Part II:
Einstein’s Orgy
In a recent Edge article, “The Vagaries of Religious Experience,” a Harvard psychologist, Daniel Gilbert, quotes Einstein on his own religious vagaries:
“(I had) a deep religiosity, which, however, found an abrupt ending at the age of 12. Through the reading of popular scientific books I soon reached the conviction that much in the stories of the Bible could not be true. The consequence was a positively fanatic orgy* of freethinking coupled with the impression that youth is intentionally being deceived by the state through lies. It was a crushing impression. Suspicion against every kind of authority grew out of this experience, a skeptical attitude towards the convictions which were alive in any specific social environment– an attitude which has never again left me.” (Autobiographical Notes, 1949)
Gilbert adds,
“Einstein’s orgy* of freethinking forever changed our understanding of space and time, and the phrase ‘Religion for Dummies’ became, in the view of many scientists, a redundancy.”
Here is another Einstein quotation, from the paragraph in Autobiographical Notes following the paragraph quoted by Gilbert:
“It is quite clear to me that the religious paradise of youth, which was thus lost, was a first attempt to free myself from the chains of the ‘merely-personal,’ from an existence which is dominated by wishes, hopes and primitive feelings. Out yonder there was this huge world, which exists independently of us human beings and which stands before us like a great, eternal riddle, at least partially accessible to our inspection and thinking. The contemplation of this world beckoned like a liberation…. The road to this paradise was not as comfortable and alluring as the road to the religious paradise; but it has proved itself as trustworthy, and I have never regretted having chosen it.”
Einstein describes “the road to the religious paradise” as “comfortable and alluring.” He might therefore have profited by the book saluted in the previous entry… a book that might be described, to adapt Gilbert’s charming phrase, as “Religion for Dummies like Einstein.”

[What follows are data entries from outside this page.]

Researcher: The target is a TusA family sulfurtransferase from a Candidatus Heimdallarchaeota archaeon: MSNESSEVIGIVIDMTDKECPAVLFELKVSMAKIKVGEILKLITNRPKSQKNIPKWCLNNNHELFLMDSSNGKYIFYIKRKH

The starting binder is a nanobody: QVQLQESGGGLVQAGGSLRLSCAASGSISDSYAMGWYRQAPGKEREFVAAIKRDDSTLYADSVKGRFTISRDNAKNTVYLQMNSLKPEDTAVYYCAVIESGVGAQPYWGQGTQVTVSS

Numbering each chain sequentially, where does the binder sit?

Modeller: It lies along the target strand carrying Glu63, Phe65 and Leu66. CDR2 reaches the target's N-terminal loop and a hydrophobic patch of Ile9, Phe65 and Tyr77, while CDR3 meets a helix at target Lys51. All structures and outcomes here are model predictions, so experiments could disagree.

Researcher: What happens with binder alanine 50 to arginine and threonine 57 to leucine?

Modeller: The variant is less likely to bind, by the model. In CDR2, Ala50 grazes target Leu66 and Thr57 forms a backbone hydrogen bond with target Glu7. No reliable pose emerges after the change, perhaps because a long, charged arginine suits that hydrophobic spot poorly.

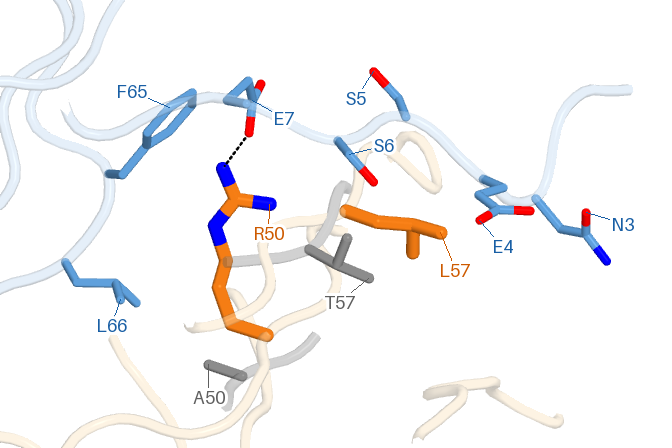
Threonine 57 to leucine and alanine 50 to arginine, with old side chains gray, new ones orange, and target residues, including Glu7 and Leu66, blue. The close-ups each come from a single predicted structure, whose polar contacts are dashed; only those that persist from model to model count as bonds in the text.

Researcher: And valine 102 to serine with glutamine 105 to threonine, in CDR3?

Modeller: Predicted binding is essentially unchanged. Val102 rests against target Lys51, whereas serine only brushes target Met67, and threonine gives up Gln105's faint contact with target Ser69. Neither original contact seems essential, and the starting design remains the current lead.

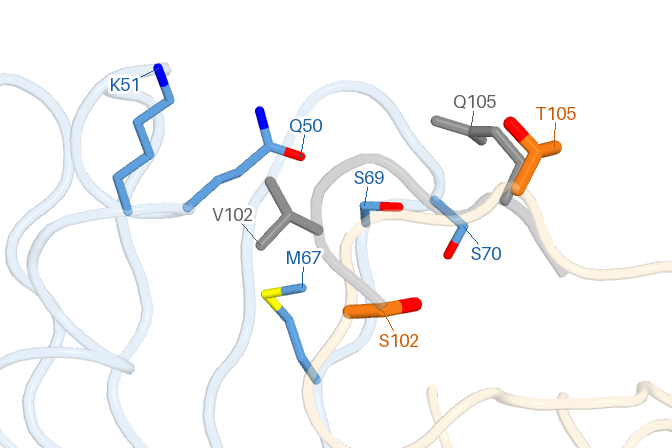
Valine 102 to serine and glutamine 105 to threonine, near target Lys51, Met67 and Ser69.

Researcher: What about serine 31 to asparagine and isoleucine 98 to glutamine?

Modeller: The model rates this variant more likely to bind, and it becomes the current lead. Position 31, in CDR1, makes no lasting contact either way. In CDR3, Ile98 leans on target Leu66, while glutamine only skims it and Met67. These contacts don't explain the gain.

For an approach to the contemptible religion of Scientism that is more subtle than Gilbert’s, see “Einstein’s Third Paradise,” by Gerald Holton, another Harvard savant.
* In the original, the words “orgy of” appear in square brackets to indicate an interpolation by the editor, Paul A. Schilpp, a Methodist minister (pdf). Einstein’s own words were “eine geradezu fanatische Freigeisterei.” Gilbert’s omission of the brackets indicates both the moral slovenliness typical of those embracing Scientism and the current low standards of scholarship at Harvard. (Related material: The Crimson Passion.)